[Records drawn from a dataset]
____
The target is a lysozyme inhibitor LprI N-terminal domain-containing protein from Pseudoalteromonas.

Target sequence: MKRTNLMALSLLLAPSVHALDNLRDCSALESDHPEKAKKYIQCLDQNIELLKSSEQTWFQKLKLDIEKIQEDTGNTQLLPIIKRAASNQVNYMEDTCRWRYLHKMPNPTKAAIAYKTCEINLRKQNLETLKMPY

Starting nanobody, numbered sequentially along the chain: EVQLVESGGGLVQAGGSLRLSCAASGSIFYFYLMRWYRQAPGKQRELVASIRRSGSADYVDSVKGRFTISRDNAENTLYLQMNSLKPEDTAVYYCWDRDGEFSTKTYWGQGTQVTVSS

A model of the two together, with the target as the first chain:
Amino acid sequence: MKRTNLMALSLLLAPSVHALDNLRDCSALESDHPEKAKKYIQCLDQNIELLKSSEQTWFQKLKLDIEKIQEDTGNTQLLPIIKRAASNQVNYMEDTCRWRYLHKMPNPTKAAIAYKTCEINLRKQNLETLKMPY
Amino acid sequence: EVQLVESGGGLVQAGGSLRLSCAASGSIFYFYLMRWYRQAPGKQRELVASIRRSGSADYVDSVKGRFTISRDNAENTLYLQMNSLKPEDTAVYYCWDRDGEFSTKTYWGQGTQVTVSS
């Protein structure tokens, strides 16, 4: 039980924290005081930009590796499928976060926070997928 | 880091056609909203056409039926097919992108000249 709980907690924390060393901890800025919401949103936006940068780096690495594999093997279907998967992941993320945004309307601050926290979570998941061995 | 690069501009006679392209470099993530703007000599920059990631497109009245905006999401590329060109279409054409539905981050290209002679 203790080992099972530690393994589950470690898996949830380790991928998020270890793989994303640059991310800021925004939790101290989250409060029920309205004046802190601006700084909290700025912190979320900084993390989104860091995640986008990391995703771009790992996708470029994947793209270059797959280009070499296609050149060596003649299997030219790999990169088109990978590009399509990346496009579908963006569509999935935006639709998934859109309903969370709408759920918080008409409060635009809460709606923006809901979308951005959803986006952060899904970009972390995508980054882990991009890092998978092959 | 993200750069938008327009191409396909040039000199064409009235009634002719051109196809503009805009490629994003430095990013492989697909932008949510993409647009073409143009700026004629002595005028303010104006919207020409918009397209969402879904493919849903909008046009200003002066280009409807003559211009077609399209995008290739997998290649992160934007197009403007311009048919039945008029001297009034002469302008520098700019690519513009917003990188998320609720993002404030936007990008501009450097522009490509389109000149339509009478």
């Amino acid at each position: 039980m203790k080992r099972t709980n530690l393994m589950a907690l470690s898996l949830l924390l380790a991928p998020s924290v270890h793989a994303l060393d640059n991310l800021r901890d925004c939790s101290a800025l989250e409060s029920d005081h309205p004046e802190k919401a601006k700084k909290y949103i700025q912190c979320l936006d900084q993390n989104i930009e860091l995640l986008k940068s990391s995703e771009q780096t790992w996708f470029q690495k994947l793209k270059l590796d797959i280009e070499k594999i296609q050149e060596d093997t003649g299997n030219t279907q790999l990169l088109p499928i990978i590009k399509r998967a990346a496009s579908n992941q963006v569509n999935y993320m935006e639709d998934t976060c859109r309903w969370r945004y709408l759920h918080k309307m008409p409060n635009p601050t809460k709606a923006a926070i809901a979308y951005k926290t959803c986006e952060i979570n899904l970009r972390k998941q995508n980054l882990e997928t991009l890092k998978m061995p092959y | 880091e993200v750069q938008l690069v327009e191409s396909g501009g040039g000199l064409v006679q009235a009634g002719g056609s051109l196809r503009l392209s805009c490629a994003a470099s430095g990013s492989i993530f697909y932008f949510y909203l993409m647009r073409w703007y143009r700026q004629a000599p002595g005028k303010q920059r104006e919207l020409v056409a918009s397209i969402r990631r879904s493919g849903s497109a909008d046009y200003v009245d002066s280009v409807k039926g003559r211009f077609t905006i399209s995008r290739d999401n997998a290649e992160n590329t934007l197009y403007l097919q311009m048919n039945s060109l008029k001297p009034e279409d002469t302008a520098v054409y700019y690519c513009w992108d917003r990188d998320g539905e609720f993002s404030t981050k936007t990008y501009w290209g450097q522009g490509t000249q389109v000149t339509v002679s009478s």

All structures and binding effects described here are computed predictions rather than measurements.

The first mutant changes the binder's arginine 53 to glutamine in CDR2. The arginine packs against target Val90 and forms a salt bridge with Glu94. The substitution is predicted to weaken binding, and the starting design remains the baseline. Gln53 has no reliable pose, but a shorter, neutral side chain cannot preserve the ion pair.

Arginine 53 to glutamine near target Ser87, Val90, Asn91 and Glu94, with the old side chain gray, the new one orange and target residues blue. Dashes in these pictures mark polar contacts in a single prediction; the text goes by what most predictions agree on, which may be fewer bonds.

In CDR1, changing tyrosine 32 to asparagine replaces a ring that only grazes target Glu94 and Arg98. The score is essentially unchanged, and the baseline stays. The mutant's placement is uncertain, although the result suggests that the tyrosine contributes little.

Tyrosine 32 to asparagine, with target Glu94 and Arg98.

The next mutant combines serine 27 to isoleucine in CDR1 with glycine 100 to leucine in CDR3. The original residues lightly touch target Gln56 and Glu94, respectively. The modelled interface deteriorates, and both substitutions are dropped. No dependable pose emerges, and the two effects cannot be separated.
____
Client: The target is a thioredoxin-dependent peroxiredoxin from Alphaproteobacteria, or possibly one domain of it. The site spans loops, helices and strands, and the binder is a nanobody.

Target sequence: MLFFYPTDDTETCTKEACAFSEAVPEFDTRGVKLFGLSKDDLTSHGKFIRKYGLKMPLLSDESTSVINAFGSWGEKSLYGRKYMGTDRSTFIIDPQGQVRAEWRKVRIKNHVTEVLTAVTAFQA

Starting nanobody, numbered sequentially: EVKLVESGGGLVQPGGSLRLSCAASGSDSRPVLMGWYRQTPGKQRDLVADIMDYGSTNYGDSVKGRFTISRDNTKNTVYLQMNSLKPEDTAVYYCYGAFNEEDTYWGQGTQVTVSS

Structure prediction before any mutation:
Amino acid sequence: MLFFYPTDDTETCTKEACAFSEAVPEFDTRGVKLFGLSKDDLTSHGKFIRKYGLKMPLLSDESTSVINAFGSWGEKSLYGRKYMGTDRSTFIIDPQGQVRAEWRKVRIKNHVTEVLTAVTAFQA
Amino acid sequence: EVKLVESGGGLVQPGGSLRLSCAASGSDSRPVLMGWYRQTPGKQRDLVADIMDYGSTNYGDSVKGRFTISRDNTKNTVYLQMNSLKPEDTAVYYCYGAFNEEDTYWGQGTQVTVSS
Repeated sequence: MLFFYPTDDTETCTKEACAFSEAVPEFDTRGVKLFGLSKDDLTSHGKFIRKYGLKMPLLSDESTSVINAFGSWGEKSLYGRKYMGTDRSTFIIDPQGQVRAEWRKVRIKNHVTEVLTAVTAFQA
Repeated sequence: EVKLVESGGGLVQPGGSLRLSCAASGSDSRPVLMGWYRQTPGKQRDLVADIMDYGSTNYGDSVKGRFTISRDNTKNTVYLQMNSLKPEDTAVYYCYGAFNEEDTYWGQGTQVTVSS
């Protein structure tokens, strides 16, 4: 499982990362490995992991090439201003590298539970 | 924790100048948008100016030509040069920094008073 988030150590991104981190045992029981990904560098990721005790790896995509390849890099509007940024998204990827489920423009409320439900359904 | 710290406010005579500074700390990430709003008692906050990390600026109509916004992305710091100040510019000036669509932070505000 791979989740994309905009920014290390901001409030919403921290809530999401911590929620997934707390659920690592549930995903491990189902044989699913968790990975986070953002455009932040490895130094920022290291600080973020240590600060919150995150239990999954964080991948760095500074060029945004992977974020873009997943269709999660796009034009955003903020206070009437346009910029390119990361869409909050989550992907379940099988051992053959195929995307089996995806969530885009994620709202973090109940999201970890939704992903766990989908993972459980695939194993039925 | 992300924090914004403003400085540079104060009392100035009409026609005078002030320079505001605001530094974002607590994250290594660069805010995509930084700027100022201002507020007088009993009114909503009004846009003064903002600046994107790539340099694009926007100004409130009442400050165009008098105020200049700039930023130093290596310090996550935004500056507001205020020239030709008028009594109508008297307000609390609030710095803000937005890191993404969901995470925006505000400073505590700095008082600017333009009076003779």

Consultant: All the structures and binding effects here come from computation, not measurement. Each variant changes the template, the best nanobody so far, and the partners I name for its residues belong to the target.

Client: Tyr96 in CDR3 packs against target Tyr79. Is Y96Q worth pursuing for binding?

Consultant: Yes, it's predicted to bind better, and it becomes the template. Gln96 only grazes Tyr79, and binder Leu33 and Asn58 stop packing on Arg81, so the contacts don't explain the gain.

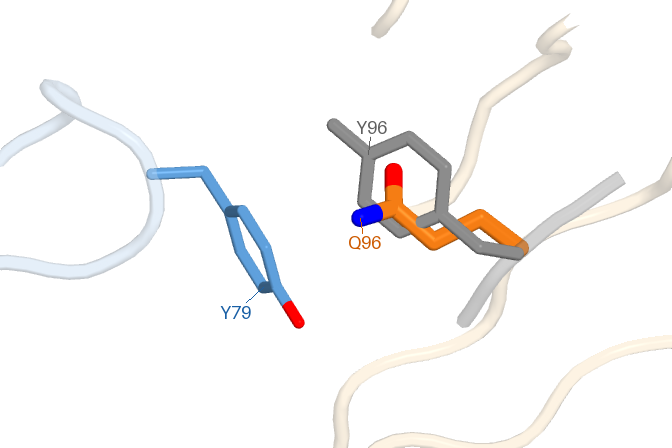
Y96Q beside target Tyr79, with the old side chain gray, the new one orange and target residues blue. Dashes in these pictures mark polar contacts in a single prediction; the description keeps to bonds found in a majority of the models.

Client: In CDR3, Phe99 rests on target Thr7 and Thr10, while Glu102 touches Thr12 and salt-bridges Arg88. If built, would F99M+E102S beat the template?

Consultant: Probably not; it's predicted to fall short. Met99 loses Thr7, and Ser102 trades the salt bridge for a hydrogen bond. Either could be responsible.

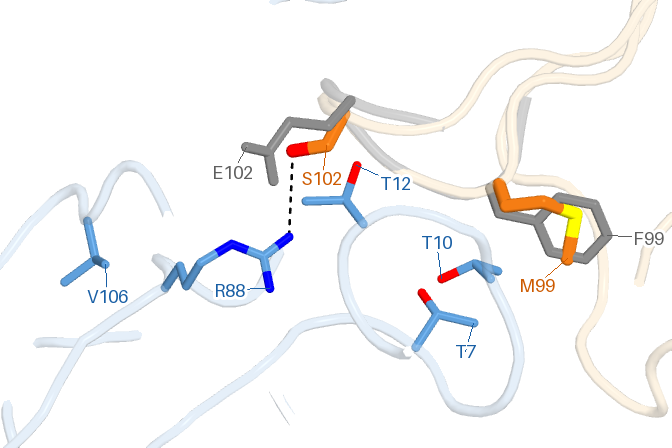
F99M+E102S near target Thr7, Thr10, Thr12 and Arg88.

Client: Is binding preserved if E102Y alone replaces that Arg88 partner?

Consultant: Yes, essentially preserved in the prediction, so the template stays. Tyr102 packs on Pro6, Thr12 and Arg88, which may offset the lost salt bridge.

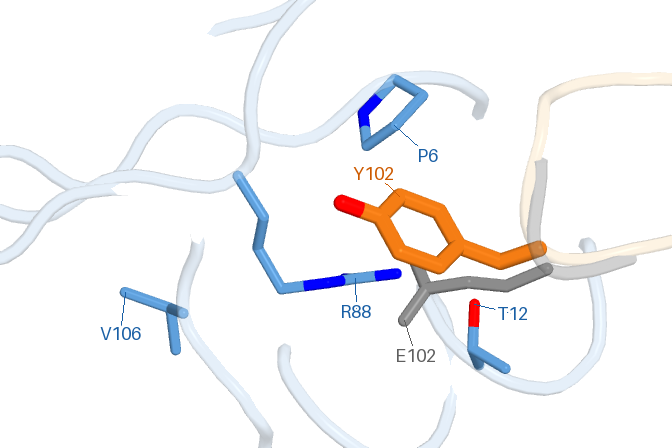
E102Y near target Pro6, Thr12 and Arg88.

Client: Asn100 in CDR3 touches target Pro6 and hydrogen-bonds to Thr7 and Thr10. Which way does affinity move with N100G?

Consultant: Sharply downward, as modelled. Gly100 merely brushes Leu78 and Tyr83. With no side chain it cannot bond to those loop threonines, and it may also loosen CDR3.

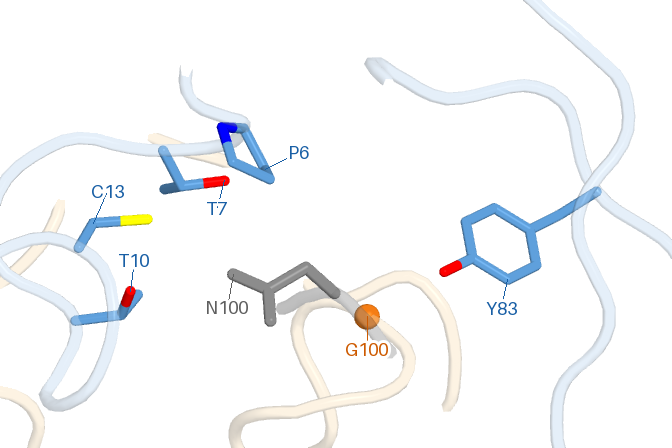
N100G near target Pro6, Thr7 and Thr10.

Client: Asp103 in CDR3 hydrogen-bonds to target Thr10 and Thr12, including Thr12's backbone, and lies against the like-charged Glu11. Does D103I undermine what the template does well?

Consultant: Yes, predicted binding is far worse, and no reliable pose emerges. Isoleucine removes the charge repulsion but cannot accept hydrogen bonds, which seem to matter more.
____
Work required ▸ Above are the records; print exactly the lines from the line with "The target is a lysozyme" to the line with "A model of the", including both, and nothing else.

Solution to this task ▸
The target is a lysozyme inhibitor LprI N-terminal domain-containing protein from Pseudoalteromonas.

Target sequence: MKRTNLMALSLLLAPSVHALDNLRDCSALESDHPEKAKKYIQCLDQNIELLKSSEQTWFQKLKLDIEKIQEDTGNTQLLPIIKRAASNQVNYMEDTCRWRYLHKMPNPTKAAIAYKTCEINLRKQNLETLKMPY

Starting nanobody, numbered sequentially along the chain: EVQLVESGGGLVQAGGSLRLSCAASGSIFYFYLMRWYRQAPGKQRELVASIRRSGSADYVDSVKGRFTISRDNAENTLYLQMNSLKPEDTAVYYCWDRDGEFSTKTYWGQGTQVTVSS

A model of the two together, with the target as the first chain:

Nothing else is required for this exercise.